Host Cell Recognition of Salmonella Typhimurium

鼠伤寒沙门氏菌的宿主细胞识别

• 批准号: 6664789
• 负责人: THOMAS G PISTOLE
• 金额: $ 14万
• 依托单位: UNIVERSITY OF NEW HAMPSHIRE
• 依托单位国家: 美国
• 财政年份: 2000
• 资助国家: 美国
• 起止时间: 2000-05-01 至 2006-08-31
• 项目状态: 已结题
• 来源: https://reporter.nih.gov/project-details/6664789
• 关键词: Salmonella food poisoning; Salmonella typhimurium; bacterial toxins; bactericidal immunity; bacteriophage P22; cell adhesion; cell line; clinical research; confocal scanning microscopy; flow cytometry; fluorescence microscopy; gastrointestinal epithelium; genetic transduction; host organism interaction; human subject; laboratory rabbit; lipopolysaccharides; macrophage; membrane proteins; molecular shape; neutrophil; pore forming protein; protein binding; protein purification; virus antigen; virus envelope

DESCRIPTION (provided by applicant): Salmonellosis continues to be a major infectious disease in both the United States and elsewhere. The overall goal of this project is to gain a better understanding of the early events that occur during Salmonella infections. The proposed studies focus on the initial interactions of salmonellae with host defense cells, specifically neutrophils and macrophages. The first objective is to determine whether structures found on the outer surface of Salmonella, known as porins, are involved in the recognition of this pathogen by human neutrophils. Porin-deficient mutants will be compared with their corresponding wildtype counterparts in their ability to adhere to and be internalized and killed by these neutrophils. Microbial attachment will be measured using flow cytometry and fluorescence microscopy and internalization and killing, by viability assays. The second objective is to determine whether neutrophils that have passed across a model intestinal epithelial cell layer are modified in their ability to recognize and to kill Salmonella. A model has been developed in which Salmonella initiate a series of events in the intestine that result in the migration of neutrophils into the lumen. The goal of this study is to determine whether these neutrophils exhibit an enhanced ability to detect and kill these bacterial pathogens. The third objective focuses on the ability of purified porins to block the attachment of Salmonella to host defense cells. Highly purified porins and porin-lipopolysaccharide complexes will be used in in vitro competition studies. Taken together, these studies are expected to provide a better understanding of the early cellular events in Salmonella infections.

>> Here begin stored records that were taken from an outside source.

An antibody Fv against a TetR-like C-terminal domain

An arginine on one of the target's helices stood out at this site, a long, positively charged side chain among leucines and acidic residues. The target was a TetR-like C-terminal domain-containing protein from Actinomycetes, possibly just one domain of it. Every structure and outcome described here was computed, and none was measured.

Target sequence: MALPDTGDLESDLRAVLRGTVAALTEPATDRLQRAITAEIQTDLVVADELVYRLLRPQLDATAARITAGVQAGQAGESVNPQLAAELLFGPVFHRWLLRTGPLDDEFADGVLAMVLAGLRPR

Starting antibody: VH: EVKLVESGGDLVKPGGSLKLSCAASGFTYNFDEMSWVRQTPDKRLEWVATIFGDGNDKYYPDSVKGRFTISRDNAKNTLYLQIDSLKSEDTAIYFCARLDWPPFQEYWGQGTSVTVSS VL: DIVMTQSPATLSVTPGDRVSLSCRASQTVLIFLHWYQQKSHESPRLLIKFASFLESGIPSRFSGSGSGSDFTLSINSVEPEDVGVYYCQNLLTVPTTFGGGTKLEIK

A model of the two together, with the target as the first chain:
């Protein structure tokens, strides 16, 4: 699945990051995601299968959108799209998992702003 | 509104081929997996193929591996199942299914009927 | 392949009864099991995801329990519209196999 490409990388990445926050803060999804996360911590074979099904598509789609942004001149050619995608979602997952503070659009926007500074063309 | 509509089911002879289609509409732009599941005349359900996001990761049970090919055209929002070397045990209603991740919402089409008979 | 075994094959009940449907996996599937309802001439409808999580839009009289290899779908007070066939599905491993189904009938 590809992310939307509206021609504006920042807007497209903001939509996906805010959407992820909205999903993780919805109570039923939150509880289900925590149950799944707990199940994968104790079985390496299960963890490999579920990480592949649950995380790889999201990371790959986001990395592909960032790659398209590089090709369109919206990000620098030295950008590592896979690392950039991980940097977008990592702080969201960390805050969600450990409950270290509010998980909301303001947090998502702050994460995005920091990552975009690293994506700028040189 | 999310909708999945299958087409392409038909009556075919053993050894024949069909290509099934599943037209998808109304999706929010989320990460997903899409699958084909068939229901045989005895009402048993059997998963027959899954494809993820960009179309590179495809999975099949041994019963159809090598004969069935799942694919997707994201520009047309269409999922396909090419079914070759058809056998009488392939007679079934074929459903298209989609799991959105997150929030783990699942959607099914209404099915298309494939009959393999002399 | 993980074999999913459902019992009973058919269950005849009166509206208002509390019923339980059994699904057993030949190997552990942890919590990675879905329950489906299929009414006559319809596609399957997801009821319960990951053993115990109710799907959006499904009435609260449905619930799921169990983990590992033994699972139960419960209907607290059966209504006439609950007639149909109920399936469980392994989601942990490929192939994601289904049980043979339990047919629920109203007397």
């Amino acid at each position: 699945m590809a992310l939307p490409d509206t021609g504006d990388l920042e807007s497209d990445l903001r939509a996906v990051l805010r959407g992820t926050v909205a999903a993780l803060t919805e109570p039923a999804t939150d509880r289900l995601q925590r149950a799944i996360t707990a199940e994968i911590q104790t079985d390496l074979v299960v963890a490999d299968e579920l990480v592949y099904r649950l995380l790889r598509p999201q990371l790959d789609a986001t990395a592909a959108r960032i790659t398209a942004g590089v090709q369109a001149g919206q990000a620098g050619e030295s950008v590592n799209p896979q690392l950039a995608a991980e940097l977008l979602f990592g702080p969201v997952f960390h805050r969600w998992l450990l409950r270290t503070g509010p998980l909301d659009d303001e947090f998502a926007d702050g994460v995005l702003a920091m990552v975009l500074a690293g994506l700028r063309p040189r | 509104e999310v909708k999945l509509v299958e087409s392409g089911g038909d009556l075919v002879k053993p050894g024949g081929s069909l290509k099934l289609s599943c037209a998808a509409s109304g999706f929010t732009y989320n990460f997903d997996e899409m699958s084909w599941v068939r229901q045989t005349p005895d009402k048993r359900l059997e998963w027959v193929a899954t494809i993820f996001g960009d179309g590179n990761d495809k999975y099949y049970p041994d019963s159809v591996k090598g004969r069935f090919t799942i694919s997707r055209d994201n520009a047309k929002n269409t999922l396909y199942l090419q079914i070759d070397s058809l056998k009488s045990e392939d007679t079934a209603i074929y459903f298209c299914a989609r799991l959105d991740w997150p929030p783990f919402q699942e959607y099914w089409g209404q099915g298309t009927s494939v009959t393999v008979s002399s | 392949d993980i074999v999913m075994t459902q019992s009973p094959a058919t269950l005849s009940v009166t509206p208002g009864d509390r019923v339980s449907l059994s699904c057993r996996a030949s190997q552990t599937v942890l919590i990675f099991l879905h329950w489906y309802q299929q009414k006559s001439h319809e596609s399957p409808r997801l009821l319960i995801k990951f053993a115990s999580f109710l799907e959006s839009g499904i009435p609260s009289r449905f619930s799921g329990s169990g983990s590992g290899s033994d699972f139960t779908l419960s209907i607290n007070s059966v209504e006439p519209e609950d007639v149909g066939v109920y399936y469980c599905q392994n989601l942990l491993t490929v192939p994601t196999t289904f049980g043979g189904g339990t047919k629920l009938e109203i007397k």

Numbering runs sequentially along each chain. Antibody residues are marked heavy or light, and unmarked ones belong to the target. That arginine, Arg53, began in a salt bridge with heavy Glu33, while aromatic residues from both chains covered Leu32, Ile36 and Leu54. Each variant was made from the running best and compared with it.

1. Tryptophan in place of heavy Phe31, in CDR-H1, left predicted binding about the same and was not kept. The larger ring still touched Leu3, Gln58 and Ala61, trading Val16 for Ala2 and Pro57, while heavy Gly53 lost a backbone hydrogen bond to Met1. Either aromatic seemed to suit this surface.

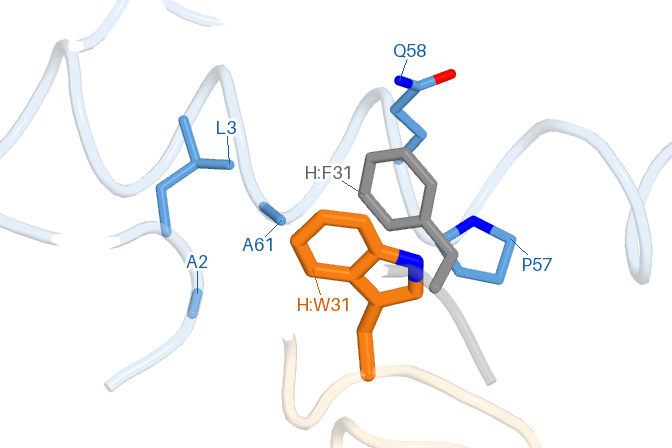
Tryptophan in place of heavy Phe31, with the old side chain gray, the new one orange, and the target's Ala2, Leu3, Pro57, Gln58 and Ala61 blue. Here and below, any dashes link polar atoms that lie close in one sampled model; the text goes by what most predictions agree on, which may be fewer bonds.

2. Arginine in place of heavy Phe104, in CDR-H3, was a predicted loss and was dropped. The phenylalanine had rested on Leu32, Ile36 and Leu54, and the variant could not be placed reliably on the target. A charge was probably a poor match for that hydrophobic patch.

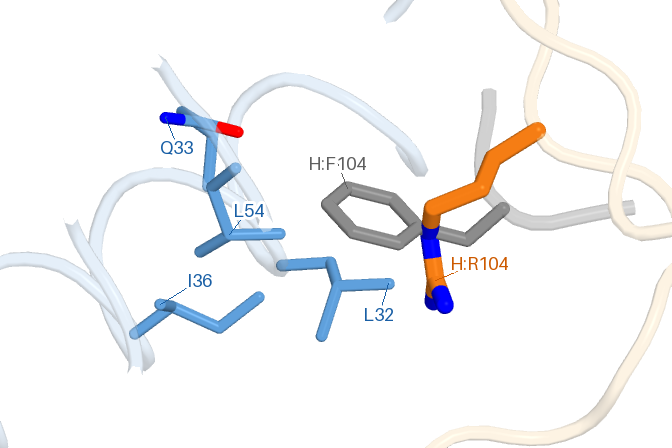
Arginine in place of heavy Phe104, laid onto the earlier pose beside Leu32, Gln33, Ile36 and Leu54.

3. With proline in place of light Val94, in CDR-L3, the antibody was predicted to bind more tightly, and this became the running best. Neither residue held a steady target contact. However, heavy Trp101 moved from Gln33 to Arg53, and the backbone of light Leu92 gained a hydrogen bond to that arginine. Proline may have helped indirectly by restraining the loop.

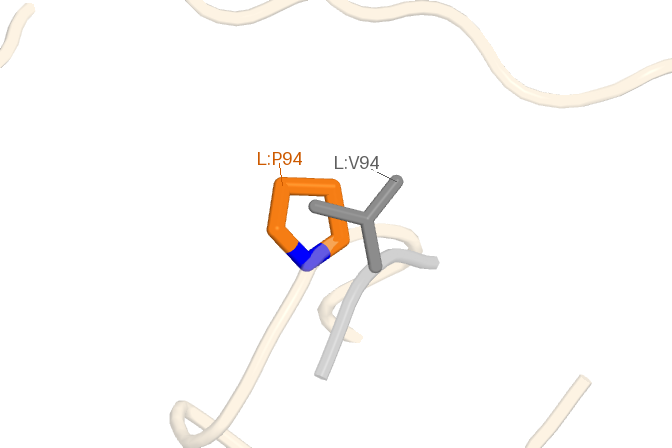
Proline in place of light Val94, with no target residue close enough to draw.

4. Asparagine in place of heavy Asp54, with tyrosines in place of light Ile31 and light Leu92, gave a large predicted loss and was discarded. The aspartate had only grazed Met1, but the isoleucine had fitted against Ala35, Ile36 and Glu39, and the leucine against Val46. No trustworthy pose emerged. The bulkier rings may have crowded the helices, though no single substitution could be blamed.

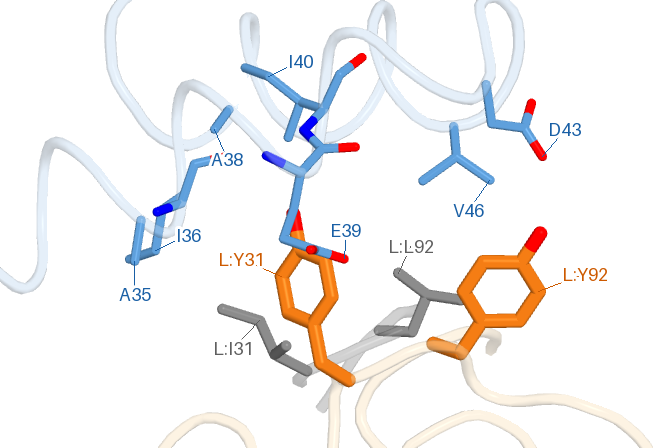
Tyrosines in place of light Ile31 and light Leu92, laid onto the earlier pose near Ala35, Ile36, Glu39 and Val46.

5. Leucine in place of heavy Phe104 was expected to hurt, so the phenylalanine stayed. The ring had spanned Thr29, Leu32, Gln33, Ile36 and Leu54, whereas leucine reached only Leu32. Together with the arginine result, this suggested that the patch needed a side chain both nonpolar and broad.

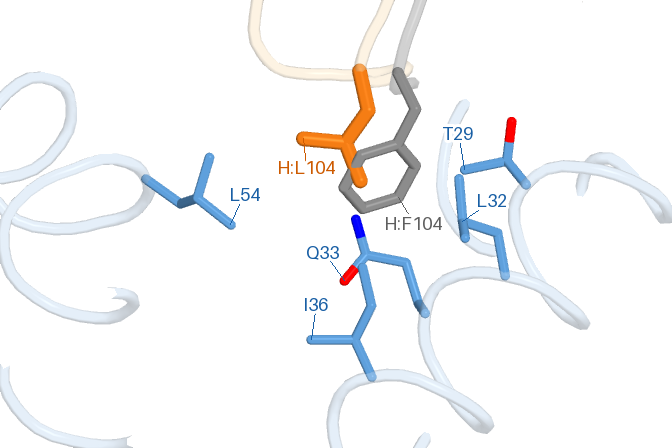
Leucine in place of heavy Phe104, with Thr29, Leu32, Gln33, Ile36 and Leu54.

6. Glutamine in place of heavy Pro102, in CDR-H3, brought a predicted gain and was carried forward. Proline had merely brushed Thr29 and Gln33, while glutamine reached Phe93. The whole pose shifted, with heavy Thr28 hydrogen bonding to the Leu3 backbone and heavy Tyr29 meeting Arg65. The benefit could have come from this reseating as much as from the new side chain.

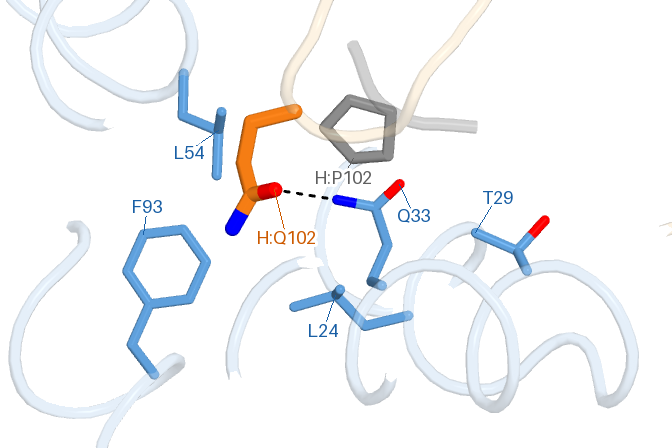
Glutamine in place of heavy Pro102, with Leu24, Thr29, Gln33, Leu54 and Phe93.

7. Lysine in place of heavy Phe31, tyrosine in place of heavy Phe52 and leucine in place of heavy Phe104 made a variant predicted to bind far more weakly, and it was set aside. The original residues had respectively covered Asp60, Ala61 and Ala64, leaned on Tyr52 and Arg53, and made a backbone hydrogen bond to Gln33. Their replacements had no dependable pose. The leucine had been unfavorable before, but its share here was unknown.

描述（由申请人提供）：沙门氏菌病仍然是美国和其他地方的主要传染病。 该项目的总体目标是更好地了解沙门氏菌感染期间发生的早期事件。 拟议的研究重点是沙门氏菌与宿主防御细胞（特别是中性粒细胞和巨噬细胞）的初始相互作用。 第一个目标是确定沙门氏菌外表面发现的结构（称为孔蛋白）是否参与人类中性粒细胞对该病原体的识别。 将孔蛋白缺陷突变体与相应的野生型突变体粘附并被这些中性粒细胞内化和杀死的能力进行比较。 将使用流式细胞术和荧光显微镜测量微生物附着，并通过活力测定来测量内化和杀灭。 第二个目标是确定穿过模型肠上皮细胞层的中性粒细胞识别和杀死沙门氏菌的能力是否发生改变。 已经开发出一种模型，其中沙门氏菌在肠道中引发一系列事件，导致中性粒细胞迁移到管腔中。 这项研究的目的是确定这些中性粒细胞是否表现出增强的检测和杀死这些细菌病原体的能力。 第三个目标集中于纯化的孔蛋白阻止沙门氏菌附着于宿主防御细胞的能力。 高度纯化的孔蛋白和孔蛋白-脂多糖复合物将用于体外竞争研究。 总而言之，这些研究有望更好地了解沙门氏菌感染的早期细胞事件。